Once the testicle is removed, it is sent to the pathologist for review so that not only is the presence of cancer confirmed within the testicle, but the characteristics of the cancer are delineated as this has implications for the need for further treatment. After surgery, and in many cases before, a CT of the abdomen and pelvis is performed to evaluate the status of the lymph nodes in this compartment of the body. A chest x-ray or CT of the chest will also be performed to complete the staging workup. Lastly, blood work will be obtained about two weeks after surgery to assess the levels of the tumor markers in the serum; if these markers were elevated before surgery, the urologist will want to ensure they decrease after removal of the testicle. Persistent elevation may indicate the cancer remains in the body at other sites outside of the testicle.

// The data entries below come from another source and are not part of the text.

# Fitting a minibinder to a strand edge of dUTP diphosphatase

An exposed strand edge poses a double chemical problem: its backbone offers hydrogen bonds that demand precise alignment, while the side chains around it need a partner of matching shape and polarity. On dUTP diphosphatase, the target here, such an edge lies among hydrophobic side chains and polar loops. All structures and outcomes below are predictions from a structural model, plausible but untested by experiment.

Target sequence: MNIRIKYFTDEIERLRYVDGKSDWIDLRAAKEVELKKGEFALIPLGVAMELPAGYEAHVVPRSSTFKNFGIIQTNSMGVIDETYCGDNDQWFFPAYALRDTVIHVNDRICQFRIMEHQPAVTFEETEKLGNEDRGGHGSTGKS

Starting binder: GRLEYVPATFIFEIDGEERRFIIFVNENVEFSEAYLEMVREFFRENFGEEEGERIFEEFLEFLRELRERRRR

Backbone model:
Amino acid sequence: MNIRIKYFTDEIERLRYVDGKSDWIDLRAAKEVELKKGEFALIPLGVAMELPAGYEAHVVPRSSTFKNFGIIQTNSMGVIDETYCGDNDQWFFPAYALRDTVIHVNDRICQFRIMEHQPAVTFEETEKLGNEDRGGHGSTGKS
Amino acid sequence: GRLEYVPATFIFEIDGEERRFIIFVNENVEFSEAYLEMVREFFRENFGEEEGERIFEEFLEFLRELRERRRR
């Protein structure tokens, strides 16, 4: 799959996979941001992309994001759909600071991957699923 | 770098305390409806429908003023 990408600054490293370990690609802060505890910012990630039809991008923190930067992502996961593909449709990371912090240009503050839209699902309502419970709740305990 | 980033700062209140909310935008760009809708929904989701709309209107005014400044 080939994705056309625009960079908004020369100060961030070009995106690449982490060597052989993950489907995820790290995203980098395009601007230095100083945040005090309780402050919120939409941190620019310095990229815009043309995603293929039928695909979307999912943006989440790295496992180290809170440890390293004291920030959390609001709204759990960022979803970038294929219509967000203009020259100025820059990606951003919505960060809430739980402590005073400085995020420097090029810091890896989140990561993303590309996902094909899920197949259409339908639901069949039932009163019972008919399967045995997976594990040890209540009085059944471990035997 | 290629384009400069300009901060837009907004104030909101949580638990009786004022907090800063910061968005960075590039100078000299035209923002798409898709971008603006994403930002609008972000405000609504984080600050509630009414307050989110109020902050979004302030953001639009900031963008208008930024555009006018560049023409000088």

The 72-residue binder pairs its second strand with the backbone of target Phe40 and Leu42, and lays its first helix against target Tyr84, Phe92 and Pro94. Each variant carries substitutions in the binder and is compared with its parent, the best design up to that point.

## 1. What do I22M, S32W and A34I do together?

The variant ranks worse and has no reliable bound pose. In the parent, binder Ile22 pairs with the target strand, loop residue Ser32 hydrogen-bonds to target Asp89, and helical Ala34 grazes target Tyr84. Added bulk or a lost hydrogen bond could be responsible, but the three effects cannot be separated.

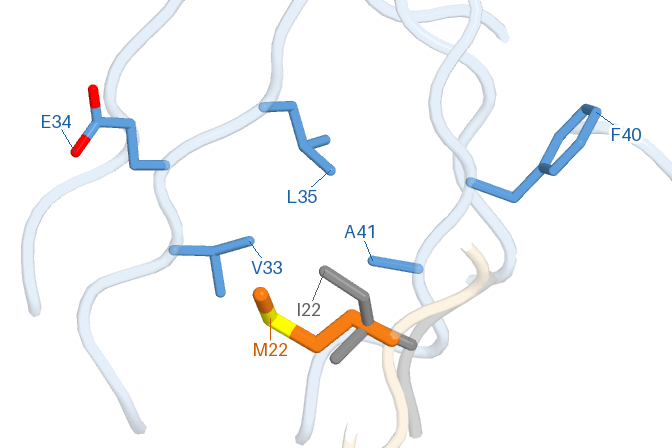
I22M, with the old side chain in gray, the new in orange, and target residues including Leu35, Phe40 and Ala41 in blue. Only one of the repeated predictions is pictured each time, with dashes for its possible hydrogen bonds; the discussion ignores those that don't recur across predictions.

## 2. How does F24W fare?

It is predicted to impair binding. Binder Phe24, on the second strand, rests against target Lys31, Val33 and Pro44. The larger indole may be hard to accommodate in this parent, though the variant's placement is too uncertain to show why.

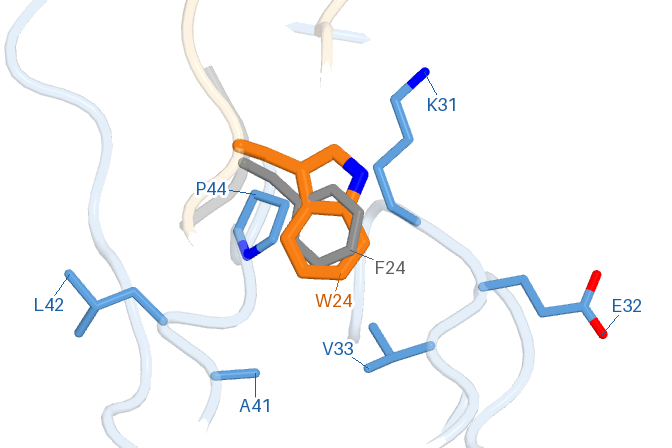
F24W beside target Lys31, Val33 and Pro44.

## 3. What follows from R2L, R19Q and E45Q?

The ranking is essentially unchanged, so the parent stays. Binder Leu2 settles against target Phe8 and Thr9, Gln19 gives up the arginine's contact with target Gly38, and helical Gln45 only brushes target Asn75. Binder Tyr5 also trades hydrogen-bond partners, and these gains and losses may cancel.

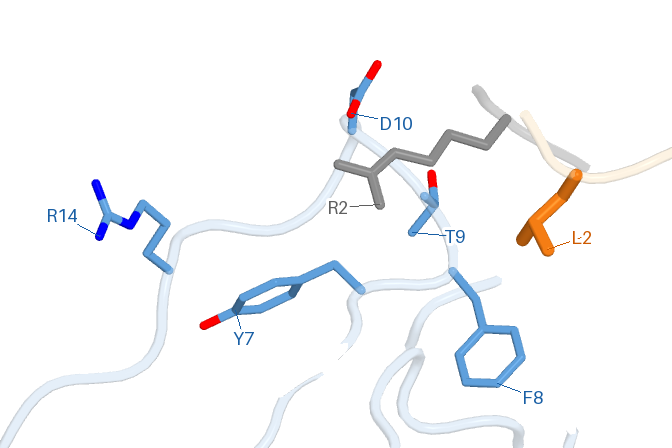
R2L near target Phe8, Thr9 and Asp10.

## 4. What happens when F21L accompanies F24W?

Based on the pathology of the testicle and the findings of the staging imaging and postoperative blood tests, the urologist will recommend either continued (and generally life-long) surveillance with blood tests and imaging or additional therapy with chemotherapy and/or surgery.”
What’s the survival rate for testicular cancer?
“Fortunately, testicular cancer is characterized by very high rates of survival, even with highly advanced forms of disease. Although the specific rates of survival vary based on the stage of the disease at time of presentation, the overall estimated 5-year survival rate for testicular cancer patients exceeds 95%. This is due in large part to the majority of individuals presenting with localized disease (e.g. that confined to the testicle) as well as significant advancements in the understanding and multimodal management of testicular cancer.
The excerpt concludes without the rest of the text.